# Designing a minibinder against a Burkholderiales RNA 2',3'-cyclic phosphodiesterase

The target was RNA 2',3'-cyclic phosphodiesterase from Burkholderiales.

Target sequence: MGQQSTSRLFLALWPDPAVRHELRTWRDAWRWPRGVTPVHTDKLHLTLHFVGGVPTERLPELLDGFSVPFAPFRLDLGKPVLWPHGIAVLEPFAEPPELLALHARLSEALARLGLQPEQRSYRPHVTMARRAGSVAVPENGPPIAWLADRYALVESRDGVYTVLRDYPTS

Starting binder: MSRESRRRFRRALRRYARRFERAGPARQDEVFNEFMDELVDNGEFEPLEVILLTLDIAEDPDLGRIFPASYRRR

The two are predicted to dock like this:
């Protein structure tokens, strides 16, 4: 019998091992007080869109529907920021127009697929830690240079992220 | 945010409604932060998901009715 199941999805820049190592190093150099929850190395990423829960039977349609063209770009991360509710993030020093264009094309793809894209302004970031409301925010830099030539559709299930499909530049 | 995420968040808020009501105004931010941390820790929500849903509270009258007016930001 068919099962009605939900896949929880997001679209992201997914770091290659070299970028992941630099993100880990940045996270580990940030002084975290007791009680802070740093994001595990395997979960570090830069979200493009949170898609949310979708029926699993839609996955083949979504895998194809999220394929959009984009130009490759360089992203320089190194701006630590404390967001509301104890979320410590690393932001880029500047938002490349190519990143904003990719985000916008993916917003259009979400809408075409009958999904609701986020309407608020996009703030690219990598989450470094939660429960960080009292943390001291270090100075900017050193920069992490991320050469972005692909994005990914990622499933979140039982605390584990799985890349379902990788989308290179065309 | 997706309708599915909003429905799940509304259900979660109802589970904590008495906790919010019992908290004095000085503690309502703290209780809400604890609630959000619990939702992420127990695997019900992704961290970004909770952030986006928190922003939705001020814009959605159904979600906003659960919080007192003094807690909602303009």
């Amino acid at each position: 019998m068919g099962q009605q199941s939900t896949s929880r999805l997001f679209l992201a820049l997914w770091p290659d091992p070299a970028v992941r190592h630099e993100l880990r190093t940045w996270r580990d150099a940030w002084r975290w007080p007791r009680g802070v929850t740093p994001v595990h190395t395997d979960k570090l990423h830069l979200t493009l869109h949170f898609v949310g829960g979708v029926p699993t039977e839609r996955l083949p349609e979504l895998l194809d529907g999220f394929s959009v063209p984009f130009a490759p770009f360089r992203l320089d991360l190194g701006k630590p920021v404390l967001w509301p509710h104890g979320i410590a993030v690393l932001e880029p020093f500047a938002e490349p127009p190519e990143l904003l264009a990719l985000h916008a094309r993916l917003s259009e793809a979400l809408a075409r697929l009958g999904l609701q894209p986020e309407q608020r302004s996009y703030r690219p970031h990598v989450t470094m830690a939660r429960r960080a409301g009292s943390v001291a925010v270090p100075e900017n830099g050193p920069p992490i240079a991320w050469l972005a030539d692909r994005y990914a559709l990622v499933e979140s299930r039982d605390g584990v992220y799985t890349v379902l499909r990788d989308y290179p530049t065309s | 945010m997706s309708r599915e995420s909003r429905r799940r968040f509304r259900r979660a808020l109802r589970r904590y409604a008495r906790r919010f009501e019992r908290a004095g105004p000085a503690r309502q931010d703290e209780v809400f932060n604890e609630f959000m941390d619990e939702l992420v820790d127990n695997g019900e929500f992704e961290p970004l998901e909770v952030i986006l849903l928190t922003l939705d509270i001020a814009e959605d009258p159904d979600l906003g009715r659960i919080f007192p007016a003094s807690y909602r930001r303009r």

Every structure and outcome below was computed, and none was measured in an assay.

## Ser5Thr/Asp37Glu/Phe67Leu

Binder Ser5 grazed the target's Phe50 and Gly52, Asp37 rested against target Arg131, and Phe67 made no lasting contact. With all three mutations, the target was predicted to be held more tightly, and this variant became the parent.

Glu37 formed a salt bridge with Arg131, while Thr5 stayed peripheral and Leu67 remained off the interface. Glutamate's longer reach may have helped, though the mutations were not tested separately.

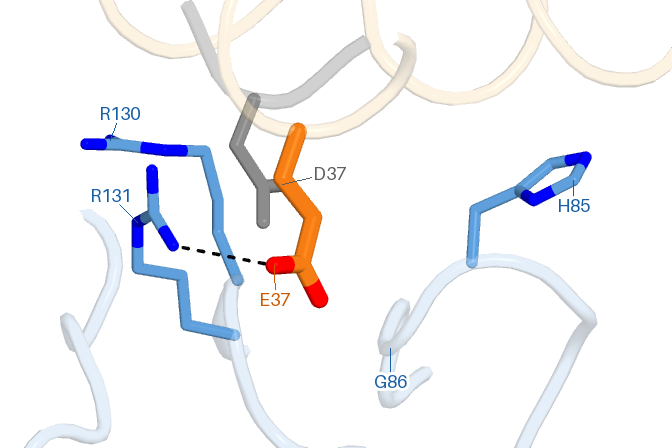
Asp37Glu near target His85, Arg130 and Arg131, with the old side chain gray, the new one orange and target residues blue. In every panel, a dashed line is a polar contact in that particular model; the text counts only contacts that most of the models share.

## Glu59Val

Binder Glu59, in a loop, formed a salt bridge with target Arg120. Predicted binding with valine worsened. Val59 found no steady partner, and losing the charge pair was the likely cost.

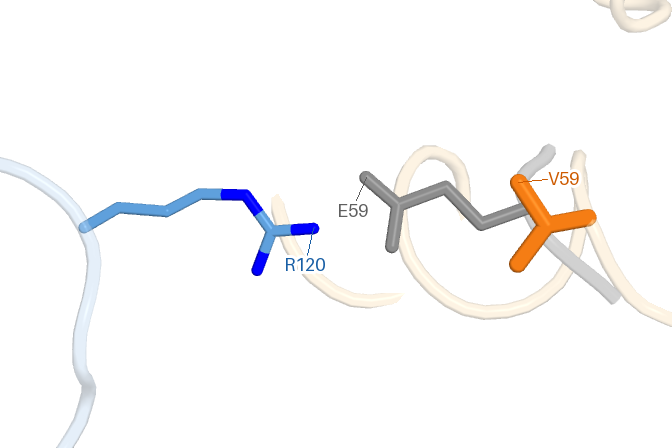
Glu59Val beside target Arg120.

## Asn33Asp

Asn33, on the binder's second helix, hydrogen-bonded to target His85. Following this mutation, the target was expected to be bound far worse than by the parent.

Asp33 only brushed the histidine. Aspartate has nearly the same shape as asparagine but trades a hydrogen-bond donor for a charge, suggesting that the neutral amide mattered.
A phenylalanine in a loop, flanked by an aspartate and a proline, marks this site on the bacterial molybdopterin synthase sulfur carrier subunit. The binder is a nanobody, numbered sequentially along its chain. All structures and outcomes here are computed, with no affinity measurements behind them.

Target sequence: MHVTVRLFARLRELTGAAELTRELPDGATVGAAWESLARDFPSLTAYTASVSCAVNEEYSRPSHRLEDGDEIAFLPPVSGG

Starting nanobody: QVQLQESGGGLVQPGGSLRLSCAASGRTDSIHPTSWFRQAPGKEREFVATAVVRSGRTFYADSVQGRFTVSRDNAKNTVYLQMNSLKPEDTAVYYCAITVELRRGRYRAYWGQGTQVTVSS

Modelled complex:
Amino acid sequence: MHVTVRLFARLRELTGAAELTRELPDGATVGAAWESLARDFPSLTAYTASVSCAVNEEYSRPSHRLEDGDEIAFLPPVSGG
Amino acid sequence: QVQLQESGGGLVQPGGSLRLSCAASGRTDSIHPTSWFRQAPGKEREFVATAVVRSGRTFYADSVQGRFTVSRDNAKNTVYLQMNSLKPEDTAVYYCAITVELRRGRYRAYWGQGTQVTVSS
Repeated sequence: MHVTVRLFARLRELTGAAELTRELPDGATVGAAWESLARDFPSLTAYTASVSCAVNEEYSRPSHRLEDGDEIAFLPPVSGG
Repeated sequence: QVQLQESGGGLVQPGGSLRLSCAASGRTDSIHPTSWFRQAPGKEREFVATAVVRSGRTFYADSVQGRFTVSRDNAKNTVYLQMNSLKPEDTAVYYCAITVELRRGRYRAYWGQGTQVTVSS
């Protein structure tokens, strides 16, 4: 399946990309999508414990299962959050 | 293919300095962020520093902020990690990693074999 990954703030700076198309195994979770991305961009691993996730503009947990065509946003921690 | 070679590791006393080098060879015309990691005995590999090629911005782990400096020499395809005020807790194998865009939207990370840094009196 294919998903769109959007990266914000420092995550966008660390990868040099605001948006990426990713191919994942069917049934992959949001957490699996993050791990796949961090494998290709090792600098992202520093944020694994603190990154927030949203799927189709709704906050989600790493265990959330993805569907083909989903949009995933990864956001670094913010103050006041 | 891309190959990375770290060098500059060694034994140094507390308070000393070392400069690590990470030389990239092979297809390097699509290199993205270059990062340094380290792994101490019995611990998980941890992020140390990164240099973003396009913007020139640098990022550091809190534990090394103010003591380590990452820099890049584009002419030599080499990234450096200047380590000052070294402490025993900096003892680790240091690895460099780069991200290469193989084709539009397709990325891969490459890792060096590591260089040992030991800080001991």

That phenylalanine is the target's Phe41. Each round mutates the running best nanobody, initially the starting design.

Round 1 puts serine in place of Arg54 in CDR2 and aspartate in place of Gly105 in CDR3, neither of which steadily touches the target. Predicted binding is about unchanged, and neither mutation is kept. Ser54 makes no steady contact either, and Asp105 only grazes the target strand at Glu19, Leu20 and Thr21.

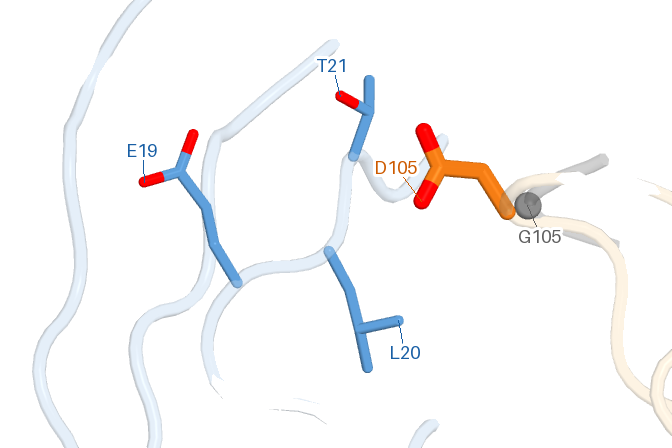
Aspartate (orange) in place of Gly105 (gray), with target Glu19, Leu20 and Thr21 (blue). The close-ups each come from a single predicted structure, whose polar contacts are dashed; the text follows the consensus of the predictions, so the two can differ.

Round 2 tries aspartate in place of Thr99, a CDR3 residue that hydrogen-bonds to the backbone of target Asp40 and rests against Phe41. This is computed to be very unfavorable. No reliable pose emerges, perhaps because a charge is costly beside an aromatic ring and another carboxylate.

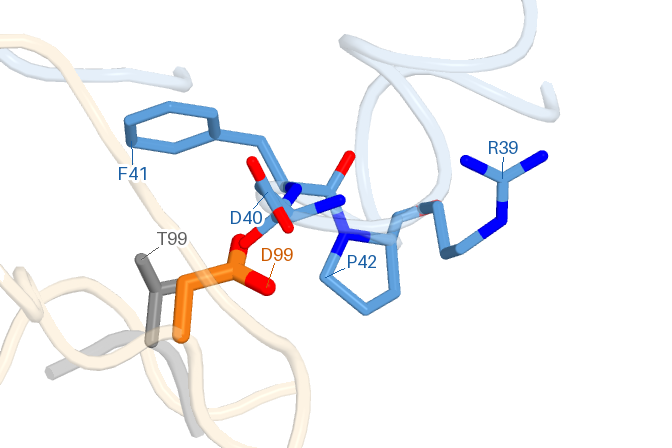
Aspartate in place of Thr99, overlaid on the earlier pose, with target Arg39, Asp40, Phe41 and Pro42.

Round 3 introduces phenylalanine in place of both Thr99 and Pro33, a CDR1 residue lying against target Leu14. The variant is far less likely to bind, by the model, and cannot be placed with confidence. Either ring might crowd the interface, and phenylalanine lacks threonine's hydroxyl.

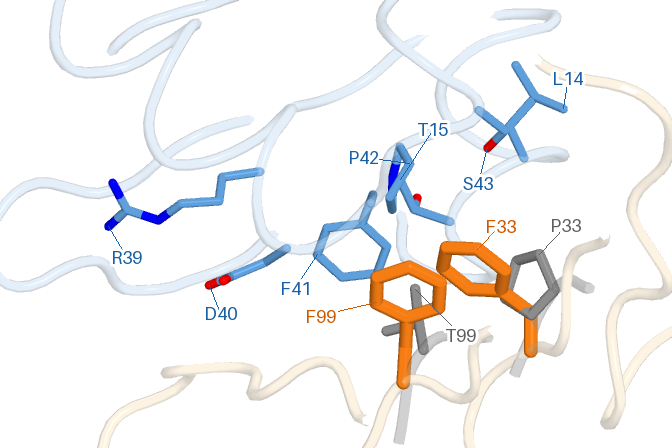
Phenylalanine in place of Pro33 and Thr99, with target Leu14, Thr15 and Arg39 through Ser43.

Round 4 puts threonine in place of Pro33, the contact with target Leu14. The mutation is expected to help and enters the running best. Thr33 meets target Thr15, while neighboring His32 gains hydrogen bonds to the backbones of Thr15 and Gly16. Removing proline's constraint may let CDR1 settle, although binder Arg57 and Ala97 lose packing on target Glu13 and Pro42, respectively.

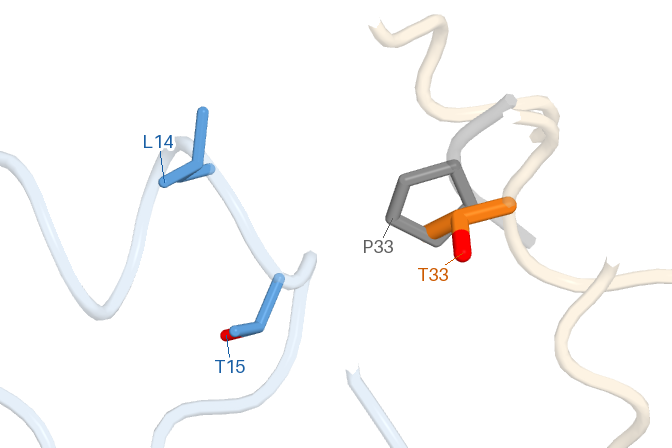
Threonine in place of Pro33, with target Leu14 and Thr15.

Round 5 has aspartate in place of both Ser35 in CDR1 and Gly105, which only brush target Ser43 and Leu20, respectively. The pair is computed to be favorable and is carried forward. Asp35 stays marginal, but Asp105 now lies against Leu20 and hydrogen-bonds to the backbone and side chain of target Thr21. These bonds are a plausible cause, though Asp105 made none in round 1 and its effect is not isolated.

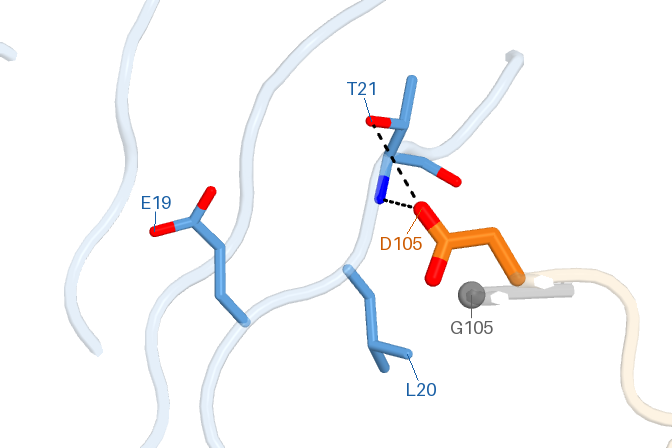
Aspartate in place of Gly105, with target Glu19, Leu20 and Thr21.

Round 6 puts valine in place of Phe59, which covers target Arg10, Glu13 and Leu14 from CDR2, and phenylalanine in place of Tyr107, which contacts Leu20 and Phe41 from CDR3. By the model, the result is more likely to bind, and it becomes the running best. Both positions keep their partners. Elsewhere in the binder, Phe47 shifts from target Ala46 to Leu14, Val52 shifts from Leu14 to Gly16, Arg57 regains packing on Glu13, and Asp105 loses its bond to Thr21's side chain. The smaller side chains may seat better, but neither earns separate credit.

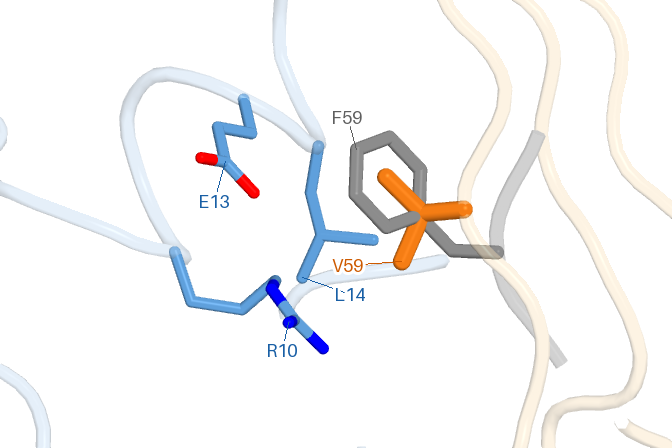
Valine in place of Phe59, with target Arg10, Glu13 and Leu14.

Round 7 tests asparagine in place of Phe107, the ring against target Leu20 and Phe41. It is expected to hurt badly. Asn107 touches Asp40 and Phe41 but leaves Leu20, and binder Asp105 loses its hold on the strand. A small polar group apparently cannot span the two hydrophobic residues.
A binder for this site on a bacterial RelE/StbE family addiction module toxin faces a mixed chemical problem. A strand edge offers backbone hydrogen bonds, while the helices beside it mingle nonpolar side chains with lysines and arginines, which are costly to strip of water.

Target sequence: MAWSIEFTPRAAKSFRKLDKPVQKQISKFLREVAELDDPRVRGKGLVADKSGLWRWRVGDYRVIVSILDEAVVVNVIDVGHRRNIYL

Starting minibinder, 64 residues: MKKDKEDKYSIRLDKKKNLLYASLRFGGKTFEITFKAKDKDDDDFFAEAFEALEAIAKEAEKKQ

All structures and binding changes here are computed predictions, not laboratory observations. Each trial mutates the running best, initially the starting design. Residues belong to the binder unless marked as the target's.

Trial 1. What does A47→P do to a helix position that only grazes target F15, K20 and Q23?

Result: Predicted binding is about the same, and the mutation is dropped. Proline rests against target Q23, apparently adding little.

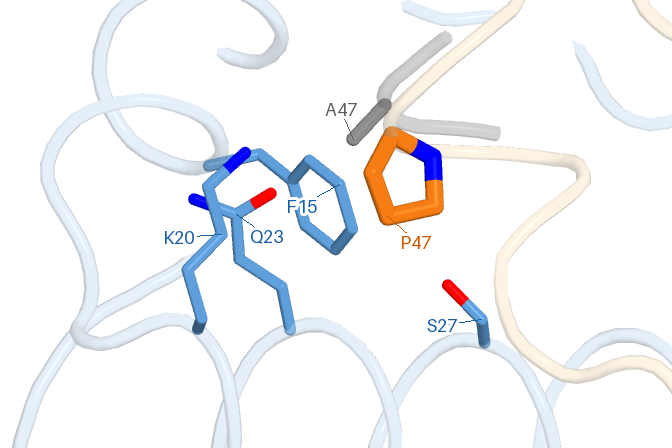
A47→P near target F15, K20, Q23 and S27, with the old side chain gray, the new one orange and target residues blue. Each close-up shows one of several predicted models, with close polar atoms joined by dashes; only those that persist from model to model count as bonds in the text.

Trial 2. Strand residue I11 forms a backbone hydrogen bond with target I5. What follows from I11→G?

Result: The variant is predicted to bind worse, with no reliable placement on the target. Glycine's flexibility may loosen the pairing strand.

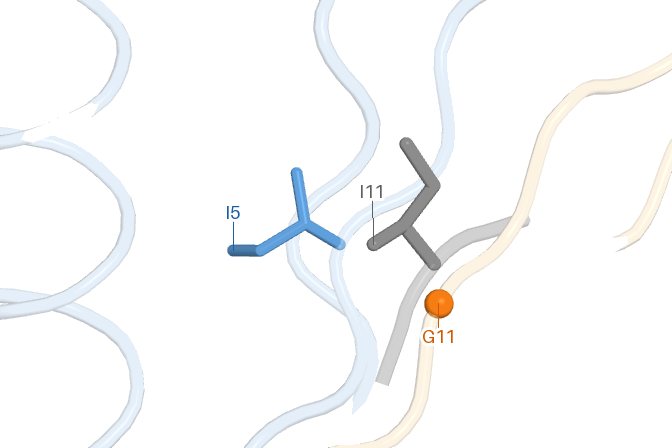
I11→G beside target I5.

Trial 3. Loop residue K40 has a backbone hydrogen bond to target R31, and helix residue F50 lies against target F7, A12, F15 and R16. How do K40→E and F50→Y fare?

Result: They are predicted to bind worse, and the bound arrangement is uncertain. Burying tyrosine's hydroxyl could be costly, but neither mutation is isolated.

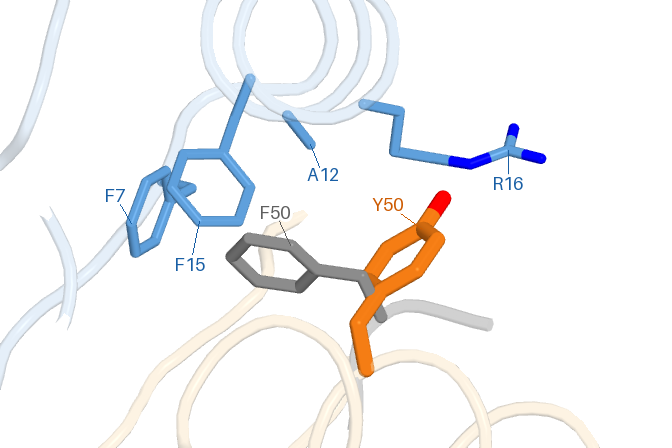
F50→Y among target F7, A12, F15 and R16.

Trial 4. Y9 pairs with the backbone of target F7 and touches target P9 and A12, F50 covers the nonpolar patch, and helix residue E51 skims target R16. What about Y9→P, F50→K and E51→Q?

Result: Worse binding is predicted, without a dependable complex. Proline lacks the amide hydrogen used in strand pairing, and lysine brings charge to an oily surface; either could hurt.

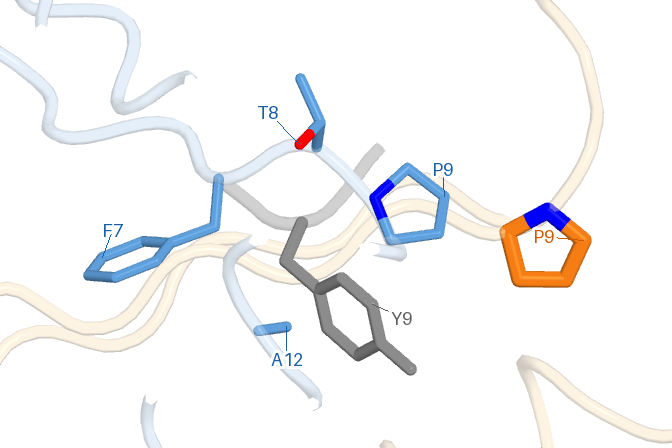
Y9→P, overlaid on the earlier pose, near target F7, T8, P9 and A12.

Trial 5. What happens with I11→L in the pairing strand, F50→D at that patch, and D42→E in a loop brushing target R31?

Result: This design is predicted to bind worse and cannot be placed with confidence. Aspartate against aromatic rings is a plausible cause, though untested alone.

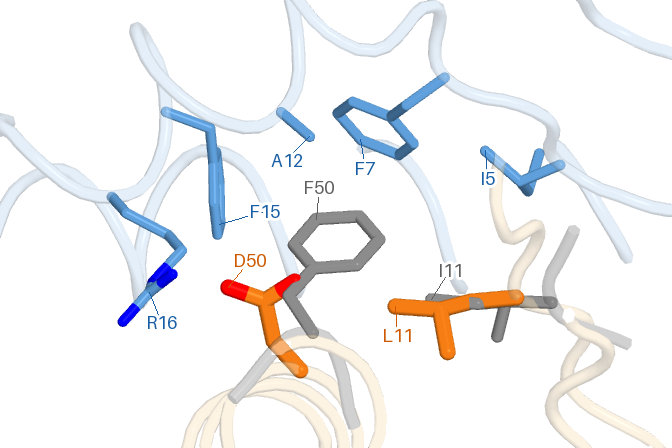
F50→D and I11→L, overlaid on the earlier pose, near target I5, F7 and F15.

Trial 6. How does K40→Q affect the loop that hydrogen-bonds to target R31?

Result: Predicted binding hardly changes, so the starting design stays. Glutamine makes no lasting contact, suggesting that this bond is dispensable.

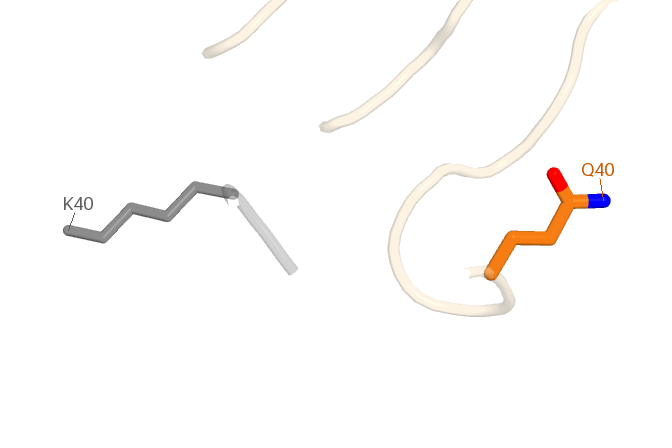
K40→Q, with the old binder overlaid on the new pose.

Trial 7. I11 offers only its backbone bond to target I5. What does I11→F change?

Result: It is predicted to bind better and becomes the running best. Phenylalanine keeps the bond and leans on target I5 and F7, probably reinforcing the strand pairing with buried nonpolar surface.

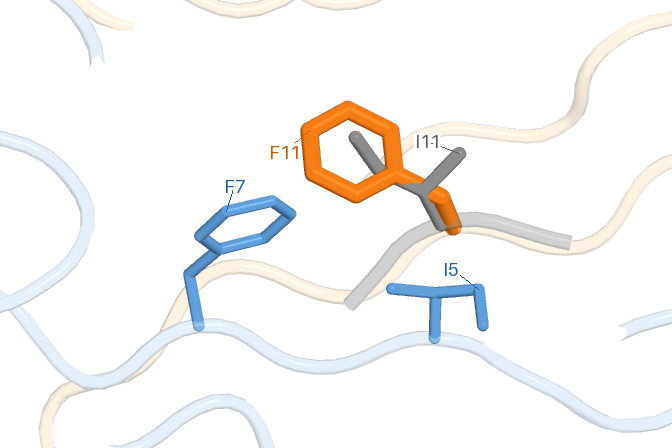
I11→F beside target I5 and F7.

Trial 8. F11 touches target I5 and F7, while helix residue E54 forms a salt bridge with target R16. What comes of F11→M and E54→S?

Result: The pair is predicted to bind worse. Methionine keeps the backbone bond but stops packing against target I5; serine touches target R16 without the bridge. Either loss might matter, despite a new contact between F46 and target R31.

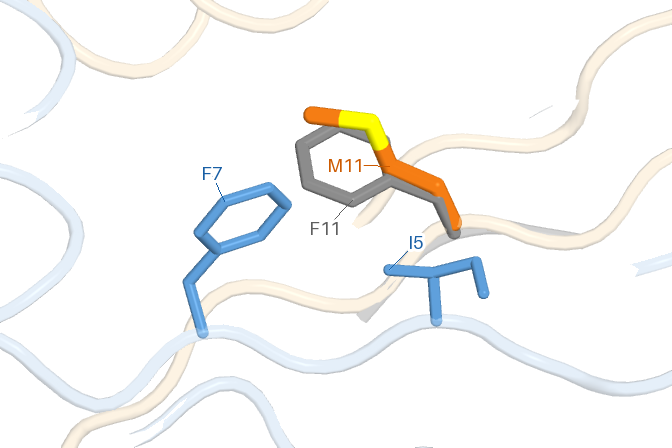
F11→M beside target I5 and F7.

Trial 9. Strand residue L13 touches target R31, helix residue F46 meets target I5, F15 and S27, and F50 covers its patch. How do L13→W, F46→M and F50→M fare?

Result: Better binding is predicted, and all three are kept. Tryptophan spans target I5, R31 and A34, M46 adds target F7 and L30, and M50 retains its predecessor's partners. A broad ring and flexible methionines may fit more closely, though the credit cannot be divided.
++++++
Lines in the listing above that contain the word "lasting" must be copied; leave out the rest.

* ANSWER AREA *
Binder Ser5 grazed the target's Phe50 and Gly52, Asp37 rested against target Arg131, and Phe67 made no lasting contact. With all three mutations, the target was predicted to be held more tightly, and this variant became the parent.
Result: Predicted binding hardly changes, so the starting design stays. Glutamine makes no lasting contact, suggesting that this bond is dispensable.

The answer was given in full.